Records contained in a dataset:
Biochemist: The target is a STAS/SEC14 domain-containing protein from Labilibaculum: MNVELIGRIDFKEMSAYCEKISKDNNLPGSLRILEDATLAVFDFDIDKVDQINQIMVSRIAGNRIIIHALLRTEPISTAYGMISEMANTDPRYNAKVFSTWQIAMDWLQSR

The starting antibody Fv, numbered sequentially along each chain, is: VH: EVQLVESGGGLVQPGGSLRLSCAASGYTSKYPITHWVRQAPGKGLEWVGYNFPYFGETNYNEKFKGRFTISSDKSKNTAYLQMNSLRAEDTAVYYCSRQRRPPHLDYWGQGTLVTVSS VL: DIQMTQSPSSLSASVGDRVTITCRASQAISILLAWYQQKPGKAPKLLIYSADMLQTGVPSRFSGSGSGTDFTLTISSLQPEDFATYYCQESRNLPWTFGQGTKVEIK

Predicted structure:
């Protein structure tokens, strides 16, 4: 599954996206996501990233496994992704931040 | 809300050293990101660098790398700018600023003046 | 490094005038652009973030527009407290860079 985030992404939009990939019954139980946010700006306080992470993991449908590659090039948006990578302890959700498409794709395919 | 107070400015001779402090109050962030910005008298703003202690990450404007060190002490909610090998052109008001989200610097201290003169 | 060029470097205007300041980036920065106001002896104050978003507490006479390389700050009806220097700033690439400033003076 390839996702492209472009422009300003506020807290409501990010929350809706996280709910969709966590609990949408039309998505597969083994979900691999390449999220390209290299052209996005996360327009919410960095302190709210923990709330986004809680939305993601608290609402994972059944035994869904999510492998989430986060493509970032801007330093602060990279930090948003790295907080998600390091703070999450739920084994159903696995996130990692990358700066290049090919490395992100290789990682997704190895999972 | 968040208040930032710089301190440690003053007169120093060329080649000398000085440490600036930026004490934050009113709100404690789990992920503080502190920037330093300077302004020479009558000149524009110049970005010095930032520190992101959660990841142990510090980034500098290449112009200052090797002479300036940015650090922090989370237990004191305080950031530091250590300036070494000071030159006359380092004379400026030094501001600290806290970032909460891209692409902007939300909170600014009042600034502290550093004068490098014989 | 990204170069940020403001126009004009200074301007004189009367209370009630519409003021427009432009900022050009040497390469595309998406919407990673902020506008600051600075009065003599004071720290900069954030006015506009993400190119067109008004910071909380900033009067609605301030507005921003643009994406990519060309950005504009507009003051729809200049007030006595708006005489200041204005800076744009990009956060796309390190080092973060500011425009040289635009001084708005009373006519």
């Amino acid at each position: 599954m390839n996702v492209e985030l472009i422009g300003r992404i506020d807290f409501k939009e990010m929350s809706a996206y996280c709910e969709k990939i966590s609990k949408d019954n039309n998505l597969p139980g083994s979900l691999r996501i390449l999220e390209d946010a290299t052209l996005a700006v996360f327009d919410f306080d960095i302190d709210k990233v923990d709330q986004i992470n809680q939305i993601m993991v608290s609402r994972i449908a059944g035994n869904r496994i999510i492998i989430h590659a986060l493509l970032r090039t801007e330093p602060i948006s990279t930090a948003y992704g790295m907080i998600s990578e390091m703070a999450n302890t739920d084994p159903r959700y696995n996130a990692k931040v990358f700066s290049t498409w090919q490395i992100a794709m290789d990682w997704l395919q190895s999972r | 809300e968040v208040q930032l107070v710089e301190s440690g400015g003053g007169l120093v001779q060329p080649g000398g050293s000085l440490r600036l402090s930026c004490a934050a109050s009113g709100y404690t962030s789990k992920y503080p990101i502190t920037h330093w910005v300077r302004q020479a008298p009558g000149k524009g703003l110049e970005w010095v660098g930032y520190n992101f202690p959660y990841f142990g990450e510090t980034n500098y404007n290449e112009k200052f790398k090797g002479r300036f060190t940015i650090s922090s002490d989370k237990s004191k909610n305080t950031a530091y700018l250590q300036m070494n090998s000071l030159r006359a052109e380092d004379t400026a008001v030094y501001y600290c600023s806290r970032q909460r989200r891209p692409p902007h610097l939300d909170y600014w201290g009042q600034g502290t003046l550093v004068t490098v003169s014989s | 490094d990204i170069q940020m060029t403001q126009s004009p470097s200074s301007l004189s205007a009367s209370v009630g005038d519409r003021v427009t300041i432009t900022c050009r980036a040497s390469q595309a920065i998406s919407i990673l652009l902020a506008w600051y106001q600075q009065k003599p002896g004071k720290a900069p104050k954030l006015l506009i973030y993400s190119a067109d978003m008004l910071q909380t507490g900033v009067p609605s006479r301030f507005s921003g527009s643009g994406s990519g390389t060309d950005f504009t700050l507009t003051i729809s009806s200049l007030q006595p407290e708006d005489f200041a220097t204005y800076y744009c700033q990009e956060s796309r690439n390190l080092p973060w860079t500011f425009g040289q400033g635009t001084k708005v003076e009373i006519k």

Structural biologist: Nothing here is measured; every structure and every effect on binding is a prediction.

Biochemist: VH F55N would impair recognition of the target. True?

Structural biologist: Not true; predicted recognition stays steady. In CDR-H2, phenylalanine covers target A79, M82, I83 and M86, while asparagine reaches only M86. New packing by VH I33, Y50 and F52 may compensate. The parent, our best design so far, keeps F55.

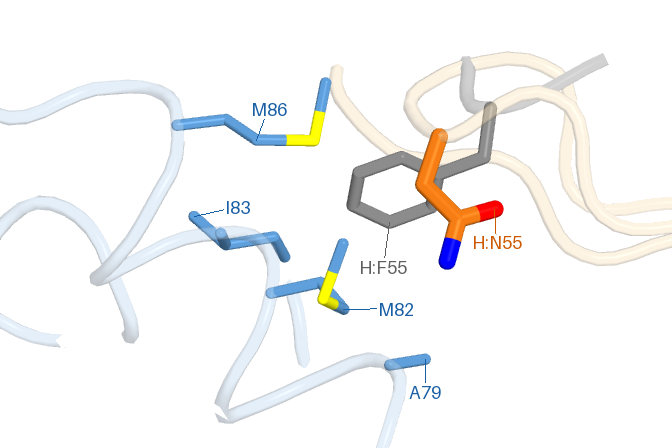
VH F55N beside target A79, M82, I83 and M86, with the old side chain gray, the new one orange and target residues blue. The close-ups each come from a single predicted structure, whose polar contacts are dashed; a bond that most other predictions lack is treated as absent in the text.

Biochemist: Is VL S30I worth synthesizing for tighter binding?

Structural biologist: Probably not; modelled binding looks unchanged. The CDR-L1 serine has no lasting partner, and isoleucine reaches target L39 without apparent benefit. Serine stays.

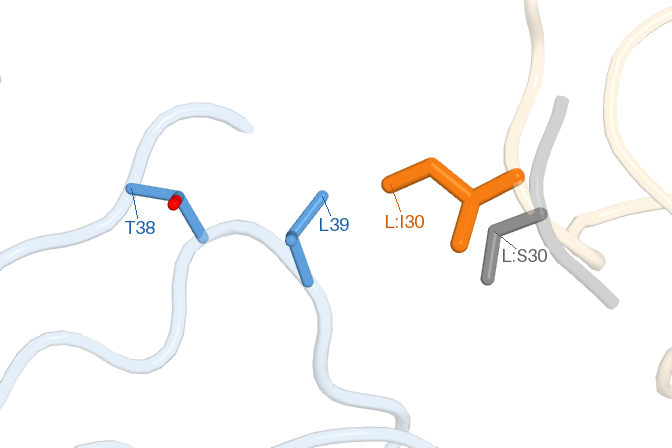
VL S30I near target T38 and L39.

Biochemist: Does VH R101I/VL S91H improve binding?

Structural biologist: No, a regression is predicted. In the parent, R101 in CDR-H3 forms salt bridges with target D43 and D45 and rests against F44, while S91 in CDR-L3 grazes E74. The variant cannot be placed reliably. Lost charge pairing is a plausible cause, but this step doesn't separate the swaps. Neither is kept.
* * *
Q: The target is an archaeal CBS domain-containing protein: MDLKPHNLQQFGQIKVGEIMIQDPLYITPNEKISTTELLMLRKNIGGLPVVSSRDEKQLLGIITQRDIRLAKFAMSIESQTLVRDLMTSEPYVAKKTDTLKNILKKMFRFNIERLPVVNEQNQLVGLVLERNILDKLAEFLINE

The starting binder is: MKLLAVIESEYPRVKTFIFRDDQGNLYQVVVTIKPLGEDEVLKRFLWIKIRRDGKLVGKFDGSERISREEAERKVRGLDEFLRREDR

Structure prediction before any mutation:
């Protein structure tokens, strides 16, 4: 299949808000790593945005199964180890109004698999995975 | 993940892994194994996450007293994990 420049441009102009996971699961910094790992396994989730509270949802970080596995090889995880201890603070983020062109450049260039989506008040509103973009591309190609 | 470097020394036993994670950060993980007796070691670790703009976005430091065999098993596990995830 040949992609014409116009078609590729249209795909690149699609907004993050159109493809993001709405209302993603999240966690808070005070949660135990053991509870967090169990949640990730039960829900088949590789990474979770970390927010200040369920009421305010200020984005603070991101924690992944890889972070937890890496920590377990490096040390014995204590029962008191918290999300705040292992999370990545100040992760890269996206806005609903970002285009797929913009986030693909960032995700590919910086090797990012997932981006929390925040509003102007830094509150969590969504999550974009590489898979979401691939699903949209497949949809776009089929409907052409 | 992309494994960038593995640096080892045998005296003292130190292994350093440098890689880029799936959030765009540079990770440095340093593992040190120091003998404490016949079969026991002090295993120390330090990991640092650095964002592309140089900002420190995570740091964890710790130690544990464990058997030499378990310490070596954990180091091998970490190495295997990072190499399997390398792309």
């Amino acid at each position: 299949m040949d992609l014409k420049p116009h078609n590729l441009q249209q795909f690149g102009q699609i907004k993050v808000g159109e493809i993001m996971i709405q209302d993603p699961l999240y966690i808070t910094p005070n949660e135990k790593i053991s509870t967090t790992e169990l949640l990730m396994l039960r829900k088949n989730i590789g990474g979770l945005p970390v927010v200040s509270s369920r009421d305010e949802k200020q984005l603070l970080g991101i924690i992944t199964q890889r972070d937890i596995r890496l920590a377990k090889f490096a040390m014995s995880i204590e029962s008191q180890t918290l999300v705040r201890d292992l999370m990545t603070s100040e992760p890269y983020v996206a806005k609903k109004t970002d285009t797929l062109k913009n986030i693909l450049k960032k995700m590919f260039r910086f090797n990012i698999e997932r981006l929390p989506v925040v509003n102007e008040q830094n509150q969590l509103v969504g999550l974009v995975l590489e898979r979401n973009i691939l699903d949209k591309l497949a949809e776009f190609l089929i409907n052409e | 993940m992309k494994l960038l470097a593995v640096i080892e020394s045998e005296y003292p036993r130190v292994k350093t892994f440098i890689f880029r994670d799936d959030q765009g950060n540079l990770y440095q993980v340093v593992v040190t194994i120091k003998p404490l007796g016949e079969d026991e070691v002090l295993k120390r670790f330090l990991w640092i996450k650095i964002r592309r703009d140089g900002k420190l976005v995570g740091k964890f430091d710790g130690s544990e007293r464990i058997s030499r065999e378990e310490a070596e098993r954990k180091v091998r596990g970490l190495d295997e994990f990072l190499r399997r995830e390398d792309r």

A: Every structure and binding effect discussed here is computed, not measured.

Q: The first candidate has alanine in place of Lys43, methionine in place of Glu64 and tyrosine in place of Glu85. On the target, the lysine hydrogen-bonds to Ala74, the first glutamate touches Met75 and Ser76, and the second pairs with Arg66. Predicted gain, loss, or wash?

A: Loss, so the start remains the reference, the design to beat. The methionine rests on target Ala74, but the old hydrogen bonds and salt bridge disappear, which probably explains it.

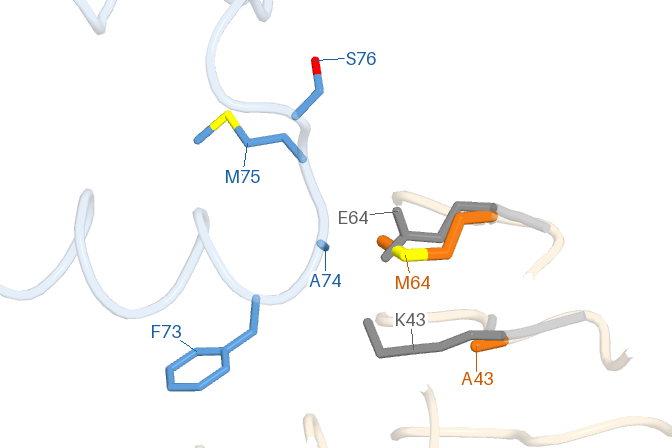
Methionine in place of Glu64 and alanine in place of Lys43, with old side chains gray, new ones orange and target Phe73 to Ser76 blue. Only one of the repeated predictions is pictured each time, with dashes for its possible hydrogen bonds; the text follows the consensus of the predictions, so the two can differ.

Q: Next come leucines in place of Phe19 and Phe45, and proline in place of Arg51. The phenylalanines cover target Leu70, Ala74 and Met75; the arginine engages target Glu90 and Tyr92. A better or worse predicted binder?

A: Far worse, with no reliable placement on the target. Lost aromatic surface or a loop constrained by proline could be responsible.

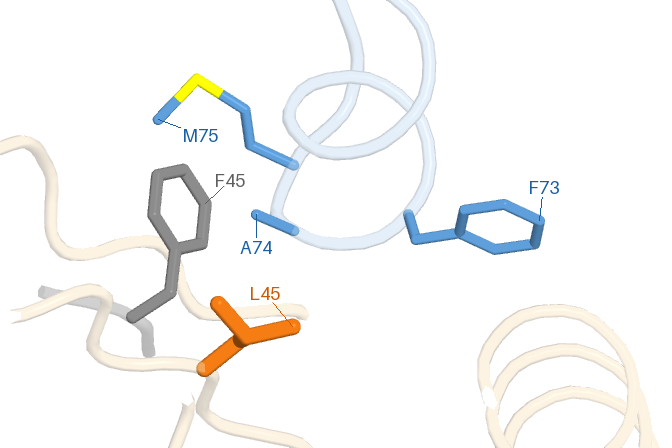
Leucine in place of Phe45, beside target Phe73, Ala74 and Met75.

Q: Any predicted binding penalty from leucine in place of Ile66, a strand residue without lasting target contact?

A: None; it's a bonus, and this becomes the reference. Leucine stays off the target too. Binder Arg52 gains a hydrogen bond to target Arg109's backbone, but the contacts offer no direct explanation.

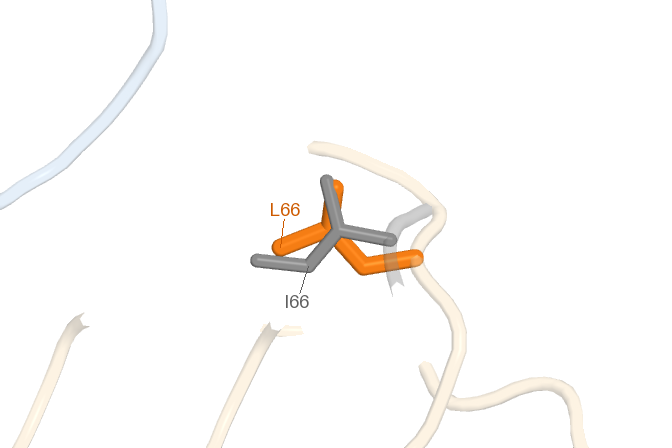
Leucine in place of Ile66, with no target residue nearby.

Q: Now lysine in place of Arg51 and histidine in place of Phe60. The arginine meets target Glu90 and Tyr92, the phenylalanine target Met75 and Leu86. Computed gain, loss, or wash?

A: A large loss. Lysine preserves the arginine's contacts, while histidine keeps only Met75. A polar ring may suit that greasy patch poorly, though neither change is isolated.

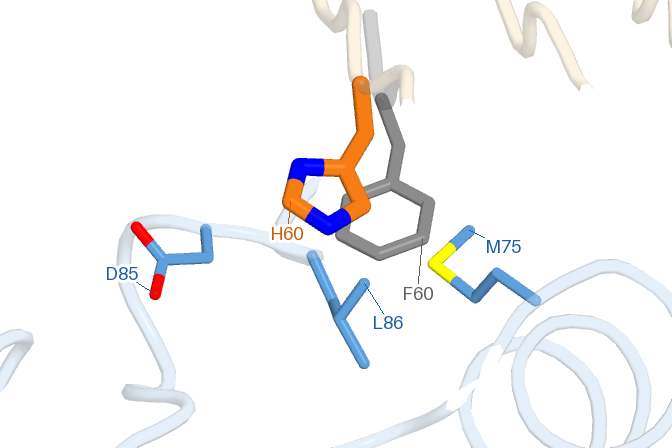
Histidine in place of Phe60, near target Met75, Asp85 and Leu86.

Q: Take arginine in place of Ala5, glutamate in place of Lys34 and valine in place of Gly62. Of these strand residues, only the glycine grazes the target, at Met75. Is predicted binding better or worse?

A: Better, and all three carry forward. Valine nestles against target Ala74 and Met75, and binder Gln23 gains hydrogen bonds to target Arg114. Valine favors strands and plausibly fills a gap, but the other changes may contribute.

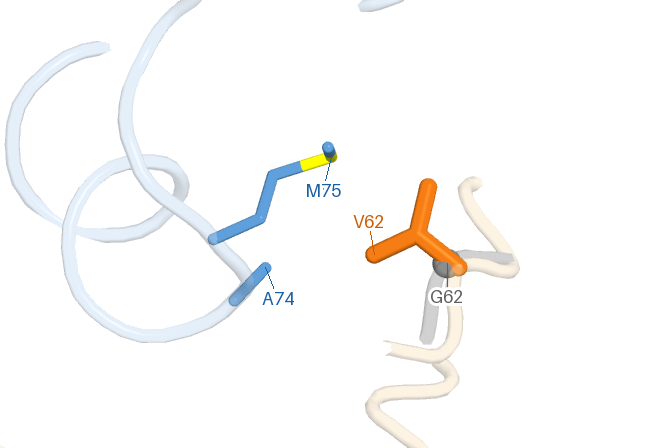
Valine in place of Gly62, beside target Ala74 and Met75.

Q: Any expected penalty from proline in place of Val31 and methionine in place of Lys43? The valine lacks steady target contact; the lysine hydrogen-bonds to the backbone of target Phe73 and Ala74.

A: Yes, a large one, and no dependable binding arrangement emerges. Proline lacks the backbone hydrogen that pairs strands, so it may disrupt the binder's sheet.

(What is needed): Print the lines above from the one with "Q: The target" through the one with "16, 4: 299949808000790593945005199964180890109004698999995975", both included, exactly as written and nothing more.

(Solution for this exercise):
Q: The target is an archaeal CBS domain-containing protein: MDLKPHNLQQFGQIKVGEIMIQDPLYITPNEKISTTELLMLRKNIGGLPVVSSRDEKQLLGIITQRDIRLAKFAMSIESQTLVRDLMTSEPYVAKKTDTLKNILKKMFRFNIERLPVVNEQNQLVGLVLERNILDKLAEFLINE

The starting binder is: MKLLAVIESEYPRVKTFIFRDDQGNLYQVVVTIKPLGEDEVLKRFLWIKIRRDGKLVGKFDGSERISREEAERKVRGLDEFLRREDR

Structure prediction before any mutation:
């Protein structure tokens, strides 16, 4: 299949808000790593945005199964180890109004698999995975 | 993940892994194994996450007293994990 420049441009102009996971699961910094790992396994989730509270949802970080596995090889995880201890603070983020062109450049260039989506008040509103973009591309190609 | 470097020394036993994670950060993980007796070691670790703009976005430091065999098993596990995830 040949992609014409116009078609590729249209795909690149699609907004993050159109493809993001709405209302993603999240966690808070005070949660135990053991509870967090169990949640990730039960829900088949590789990474979770970390927010200040369920009421305010200020984005603070991101924690992944890889972070937890890496920590377990490096040390014995204590029962008191918290999300705040292992999370990545100040992760890269996206806005609903970002285009797929913009986030693909960032995700590919910086090797990012997932981006929390925040509003102007830094509150969590969504999550974009590489898979979401691939699903949209497949949809776009089929409907052409 | 992309494994960038593995640096080892045998005296003292130190292994350093440098890689880029799936959030765009540079990770440095340093593992040190120091003998404490016949079969026991002090295993120390330090990991640092650095964002592309140089900002420190995570740091964890710790130690544990464990058997030499378990310490070596954990180091091998970490190495295997990072190499399997390398792309």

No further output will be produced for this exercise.